For TCD’s hand-trimming operations, staff work with 300 grams of cannabis at a time, which Pelzner’s team identified as the sweet spot for trimmers to be most efficient. By contrast, 200 grams resulted in high bin turnover, meaning trimmers finished quickly and spent too much time returning bins of trimmed cannabis and taking new bins; 400 grams bogged trimmers down.

Each bin comes with a time-stamped receipt to monitor how long trimmers take to trim different product, and that time is entered into a system to help standardize processes. The receipts also identify the flower by client, strain and the ID from the METRC seed-to-sale-tracking system.

The receipts track valuable, post-trim data, too, such as loss percentage and average trim ratios, which tell growers exactly how much yield is generated by a specific strain or phenotype. TCD shares that information with growers so they can reallocate resources for higher-yield strains for future grows. The receipts also allow floor managers to keep real-time tabs on trimmers’ progress and individual bin ratios, which all help to standardize trimming. If one trimmer yields a high ratio of a particular strain, trim leads can audit other trimmers’ techniques to yield similar ratios.

Trim trainers also monitor operations to be sure trimmers are using the most efficient practices – rotating by the stem while trimming, for example.

Dialing in the Drying

Honing the strategy for its drying operations for multiple clients was “a whole new beast,” Pelzner said. It was a challenge figuring out how to get the marijuana from farms to the warehouse without over-handling the product.

As a solution, the team retrofitted cargo vans and 20-foot trailers with a specialty racking system. Staffers take the racks to the farms, rack the product there and then load it into the trailers. They drive it back to the warehouse and move the racks directly into drying crates. The process minimizes virtually all touching of the plant once it’s racked – which reduces degradation and breakage of trichomes.

All the drying crates in the warehouse are painted with anti-microbial paint and fitted with exhaust systems and dehumidifiers. They’re also electronically temperature and moisture monitored, so staff can check levels in the dry rooms through a mobile app.

“If anything goes a little haywire, we get notified and can send someone up immediately to the crate to fix the issue,” Pelzner said.
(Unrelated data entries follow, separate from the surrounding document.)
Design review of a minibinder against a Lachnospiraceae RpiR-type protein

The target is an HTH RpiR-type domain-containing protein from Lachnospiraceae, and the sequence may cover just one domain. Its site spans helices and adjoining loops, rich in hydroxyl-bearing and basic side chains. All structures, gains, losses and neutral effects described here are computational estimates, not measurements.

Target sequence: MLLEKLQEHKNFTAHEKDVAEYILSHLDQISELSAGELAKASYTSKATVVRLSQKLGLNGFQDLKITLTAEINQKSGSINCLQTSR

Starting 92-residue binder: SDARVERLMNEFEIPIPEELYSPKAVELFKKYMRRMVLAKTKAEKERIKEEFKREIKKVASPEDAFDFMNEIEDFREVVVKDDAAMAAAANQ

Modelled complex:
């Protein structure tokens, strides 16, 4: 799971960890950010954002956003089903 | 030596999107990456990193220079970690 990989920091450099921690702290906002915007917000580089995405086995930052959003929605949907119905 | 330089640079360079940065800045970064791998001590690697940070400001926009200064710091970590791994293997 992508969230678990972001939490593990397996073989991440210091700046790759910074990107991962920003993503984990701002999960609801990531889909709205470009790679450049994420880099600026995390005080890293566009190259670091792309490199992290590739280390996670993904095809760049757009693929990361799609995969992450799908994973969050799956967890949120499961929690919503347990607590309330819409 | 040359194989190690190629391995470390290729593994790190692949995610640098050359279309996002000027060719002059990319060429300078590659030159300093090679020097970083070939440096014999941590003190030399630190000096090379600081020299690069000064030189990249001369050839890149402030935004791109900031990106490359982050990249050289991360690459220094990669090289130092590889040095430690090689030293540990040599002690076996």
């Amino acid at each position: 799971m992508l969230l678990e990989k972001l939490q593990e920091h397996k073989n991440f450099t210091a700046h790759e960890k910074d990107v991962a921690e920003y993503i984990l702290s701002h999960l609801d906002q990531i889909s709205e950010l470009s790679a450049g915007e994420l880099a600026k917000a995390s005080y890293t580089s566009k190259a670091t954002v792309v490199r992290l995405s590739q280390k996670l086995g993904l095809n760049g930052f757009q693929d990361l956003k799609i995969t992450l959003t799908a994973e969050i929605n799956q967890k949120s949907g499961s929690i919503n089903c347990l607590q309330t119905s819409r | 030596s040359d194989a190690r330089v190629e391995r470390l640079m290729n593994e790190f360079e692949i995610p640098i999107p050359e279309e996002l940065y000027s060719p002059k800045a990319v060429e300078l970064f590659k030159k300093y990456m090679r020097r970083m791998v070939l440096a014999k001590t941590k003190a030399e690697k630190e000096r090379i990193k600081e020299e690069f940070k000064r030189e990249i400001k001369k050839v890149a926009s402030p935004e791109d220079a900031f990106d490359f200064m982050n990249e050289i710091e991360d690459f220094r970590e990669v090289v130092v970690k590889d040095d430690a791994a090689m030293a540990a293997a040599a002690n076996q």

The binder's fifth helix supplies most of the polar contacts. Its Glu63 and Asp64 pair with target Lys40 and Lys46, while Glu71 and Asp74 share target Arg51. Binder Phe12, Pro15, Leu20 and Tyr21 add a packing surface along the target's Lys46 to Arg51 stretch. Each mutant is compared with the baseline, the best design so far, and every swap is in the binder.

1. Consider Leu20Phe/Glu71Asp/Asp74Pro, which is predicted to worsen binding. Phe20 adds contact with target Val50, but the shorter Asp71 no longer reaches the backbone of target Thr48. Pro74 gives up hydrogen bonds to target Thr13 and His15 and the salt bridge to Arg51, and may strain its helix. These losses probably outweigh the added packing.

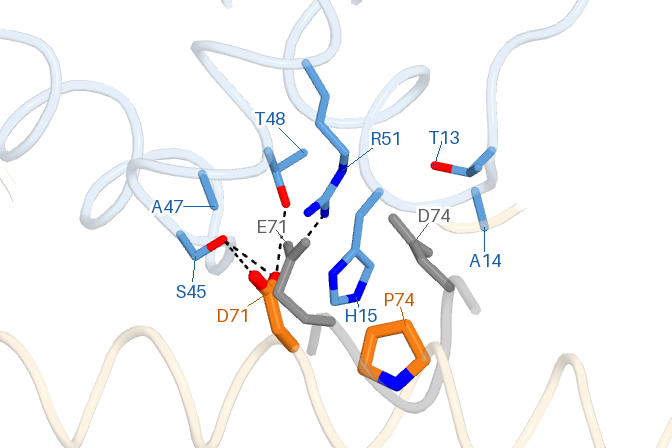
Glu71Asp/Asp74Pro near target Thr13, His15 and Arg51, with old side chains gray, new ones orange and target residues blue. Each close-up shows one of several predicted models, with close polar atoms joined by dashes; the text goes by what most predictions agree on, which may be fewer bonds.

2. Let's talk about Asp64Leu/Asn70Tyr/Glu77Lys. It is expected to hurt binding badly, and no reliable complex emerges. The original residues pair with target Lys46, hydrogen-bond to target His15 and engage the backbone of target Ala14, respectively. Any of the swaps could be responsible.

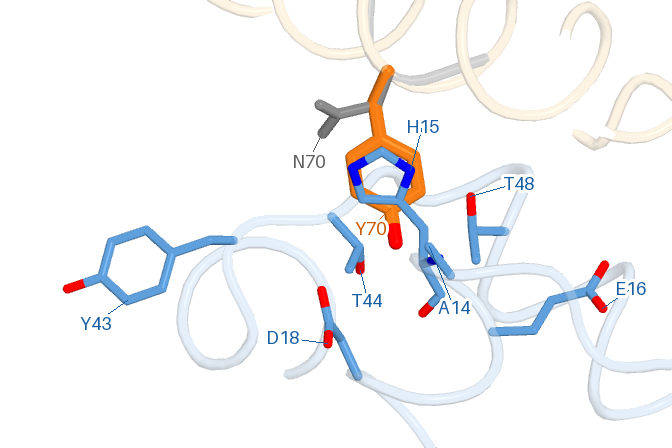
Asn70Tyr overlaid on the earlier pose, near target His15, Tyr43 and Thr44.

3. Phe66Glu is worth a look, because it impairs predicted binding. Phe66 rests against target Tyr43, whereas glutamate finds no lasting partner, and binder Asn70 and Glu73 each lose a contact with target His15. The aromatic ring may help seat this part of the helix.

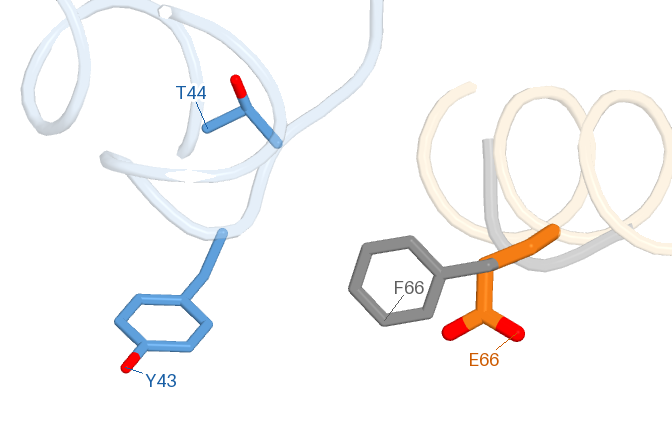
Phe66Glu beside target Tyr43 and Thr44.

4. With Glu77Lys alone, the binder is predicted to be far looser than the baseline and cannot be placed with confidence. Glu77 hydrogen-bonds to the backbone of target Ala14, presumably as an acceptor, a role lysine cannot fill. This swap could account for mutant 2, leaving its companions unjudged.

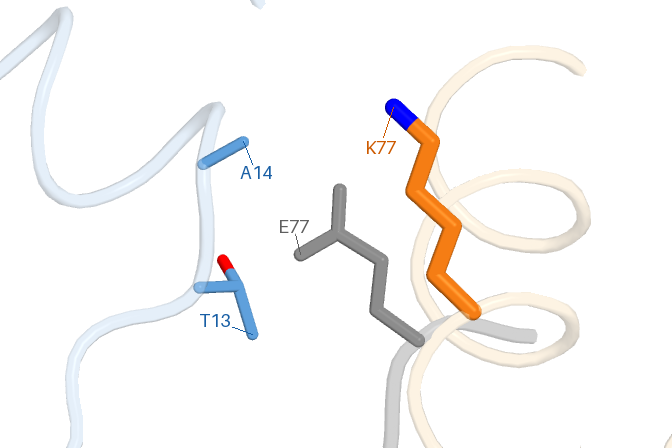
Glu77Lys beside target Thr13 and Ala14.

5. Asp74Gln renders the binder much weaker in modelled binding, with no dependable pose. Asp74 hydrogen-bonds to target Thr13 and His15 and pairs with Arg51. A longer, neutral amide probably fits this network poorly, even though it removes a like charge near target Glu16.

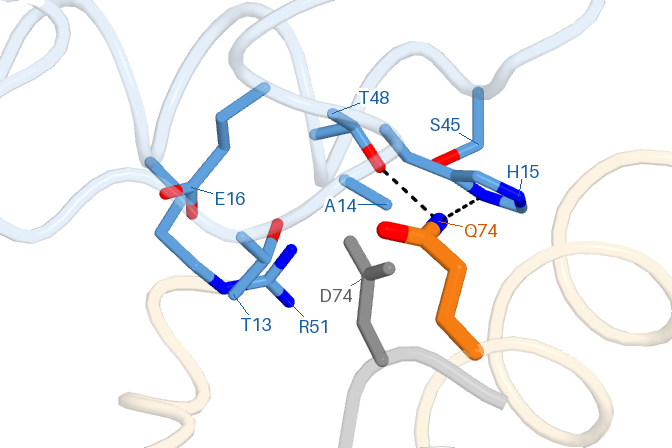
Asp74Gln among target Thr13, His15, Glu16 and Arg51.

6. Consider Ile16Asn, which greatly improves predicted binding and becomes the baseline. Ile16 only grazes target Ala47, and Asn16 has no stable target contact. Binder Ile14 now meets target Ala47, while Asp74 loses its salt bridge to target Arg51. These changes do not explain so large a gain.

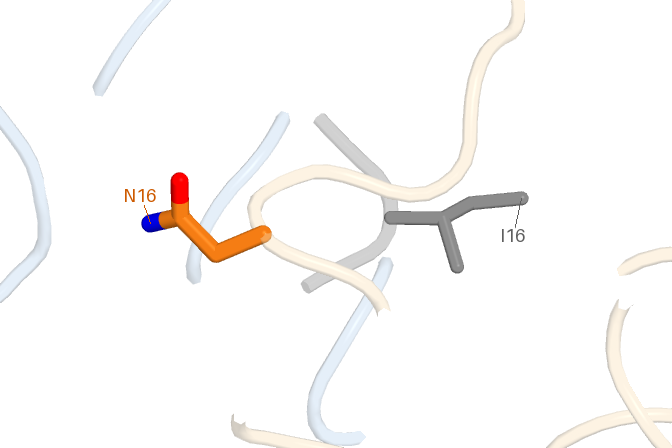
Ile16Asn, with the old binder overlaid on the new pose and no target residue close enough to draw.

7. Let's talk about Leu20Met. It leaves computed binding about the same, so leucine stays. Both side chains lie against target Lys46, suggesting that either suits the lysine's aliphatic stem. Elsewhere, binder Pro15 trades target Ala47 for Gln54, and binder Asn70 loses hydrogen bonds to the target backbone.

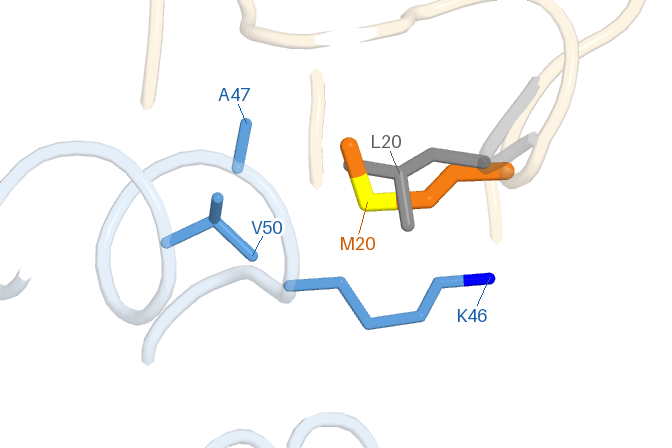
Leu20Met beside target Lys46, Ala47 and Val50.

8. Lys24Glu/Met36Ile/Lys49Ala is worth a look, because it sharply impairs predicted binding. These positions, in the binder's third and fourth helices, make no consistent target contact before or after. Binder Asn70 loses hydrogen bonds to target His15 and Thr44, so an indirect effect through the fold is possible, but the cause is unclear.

Anti-Contamination a Priority

TCD expects to dry and trim 65,000-100,000 pounds of cannabis through next fall – and with that volume, anti-contamination practices are top of mind.

TCD has teams of 36 trimmers who work with two quality-control leads and a floor manager in client-specific rows, and there are never more than two clients’ products on each trimming floor at any given time.

Trim staffers use a vacuum, isopropyl alcohol to remove buildup, and hydrogen peroxide to kill bacteria on trim bins, separation bins, scissors, trim trays, tables and chairs. They also replace butcher paper on tables for every client’s product.

Anyone who steps on to the trimming floor is required to wear medical booties, and floors are swept daily and mopped weekly. Trimmers also wear gloves that are never reused.

TCD is transparent with its clients and has an open-door policy, meaning clients can peek in on operations at any time.

The result of TCD’s diligent anti-contamination efforts: zero events of cross-contamination as of this past fall.

“The diligence in our anti-cross-contamination work is how we’ve gotten where we are,” Pelzner said. “Anyone can trim bud. It’s how we trim and how we guarantee your product is safe in our hands.”

Looking ahead, such diligence could allow CannaGuard, TCD and the other businesses that make up OmniTek Holdings to become trendsetters for the marijuana industry.

“Our ultimate goal is to have this really beautiful cycle, where CannaGuard starts with a company during the application and works with them through the licensing period. Then, once they’re licensed, TCD can help them take their product to market, or help them find products to fill their shelves,” said Stokes, the CEO. “We’re building new infrastructure, policies, processes and software from the ground up.”